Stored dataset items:

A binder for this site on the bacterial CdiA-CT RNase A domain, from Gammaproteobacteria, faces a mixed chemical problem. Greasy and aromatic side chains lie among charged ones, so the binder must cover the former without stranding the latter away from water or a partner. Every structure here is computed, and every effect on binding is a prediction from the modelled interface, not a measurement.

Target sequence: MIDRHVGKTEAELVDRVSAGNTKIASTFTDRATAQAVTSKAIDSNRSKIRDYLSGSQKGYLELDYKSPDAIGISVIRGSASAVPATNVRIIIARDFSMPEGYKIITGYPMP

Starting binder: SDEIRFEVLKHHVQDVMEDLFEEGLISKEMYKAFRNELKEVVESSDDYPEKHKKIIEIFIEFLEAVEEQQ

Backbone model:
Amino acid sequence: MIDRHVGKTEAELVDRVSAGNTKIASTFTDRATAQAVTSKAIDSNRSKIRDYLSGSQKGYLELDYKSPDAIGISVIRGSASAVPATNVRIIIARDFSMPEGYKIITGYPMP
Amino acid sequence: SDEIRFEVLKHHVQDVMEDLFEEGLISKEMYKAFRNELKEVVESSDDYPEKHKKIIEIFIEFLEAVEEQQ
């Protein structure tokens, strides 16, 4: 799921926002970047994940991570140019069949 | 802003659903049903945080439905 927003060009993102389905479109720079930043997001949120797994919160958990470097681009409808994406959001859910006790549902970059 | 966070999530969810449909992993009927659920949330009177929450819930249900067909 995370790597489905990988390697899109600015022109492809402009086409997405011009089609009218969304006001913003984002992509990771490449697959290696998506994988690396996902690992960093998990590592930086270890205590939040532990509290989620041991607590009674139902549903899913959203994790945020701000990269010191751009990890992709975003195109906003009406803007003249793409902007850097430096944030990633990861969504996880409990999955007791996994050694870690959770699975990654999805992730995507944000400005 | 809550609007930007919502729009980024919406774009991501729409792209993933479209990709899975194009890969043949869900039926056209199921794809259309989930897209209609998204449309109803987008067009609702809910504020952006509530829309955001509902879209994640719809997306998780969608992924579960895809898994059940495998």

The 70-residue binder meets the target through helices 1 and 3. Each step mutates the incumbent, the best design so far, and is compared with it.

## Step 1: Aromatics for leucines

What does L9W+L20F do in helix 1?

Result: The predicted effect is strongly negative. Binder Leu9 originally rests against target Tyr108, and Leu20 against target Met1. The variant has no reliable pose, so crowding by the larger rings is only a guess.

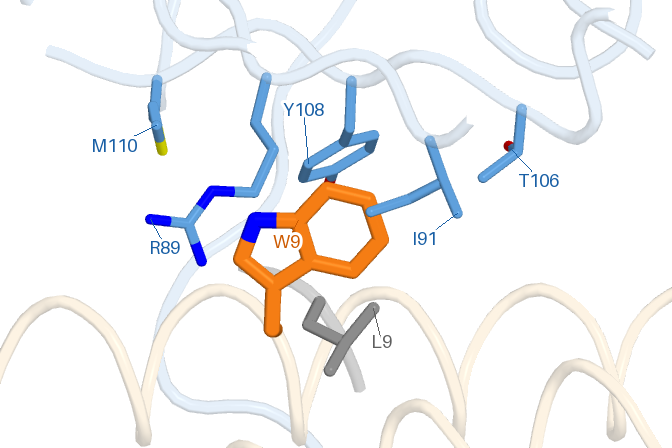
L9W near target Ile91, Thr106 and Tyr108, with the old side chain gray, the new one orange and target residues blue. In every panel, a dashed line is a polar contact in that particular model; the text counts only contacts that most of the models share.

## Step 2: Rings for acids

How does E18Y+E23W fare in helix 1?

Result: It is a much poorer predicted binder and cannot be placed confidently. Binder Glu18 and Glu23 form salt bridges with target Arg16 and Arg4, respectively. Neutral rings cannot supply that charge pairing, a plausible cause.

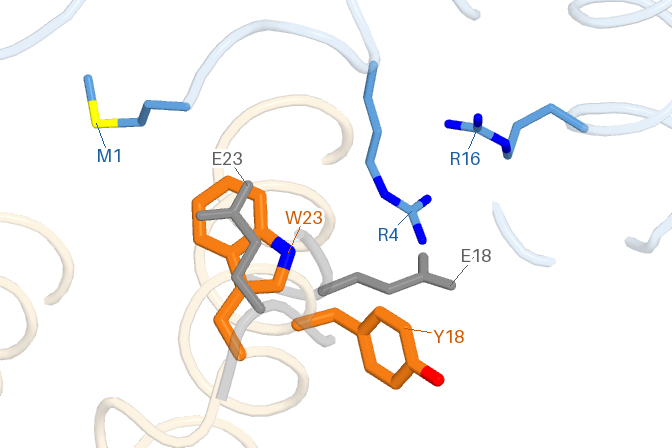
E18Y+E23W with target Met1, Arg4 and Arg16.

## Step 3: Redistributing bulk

| THE TASK |
Output the line containing "E18Y+E23W with target Met1, Arg4 and Arg16." and every line after it through the final line of the records above, exactly as written and nothing else.

| RESULT FOR THIS TASK |
E18Y+E23W with target Met1, Arg4 and Arg16.

## Step 3: Redistributing bulk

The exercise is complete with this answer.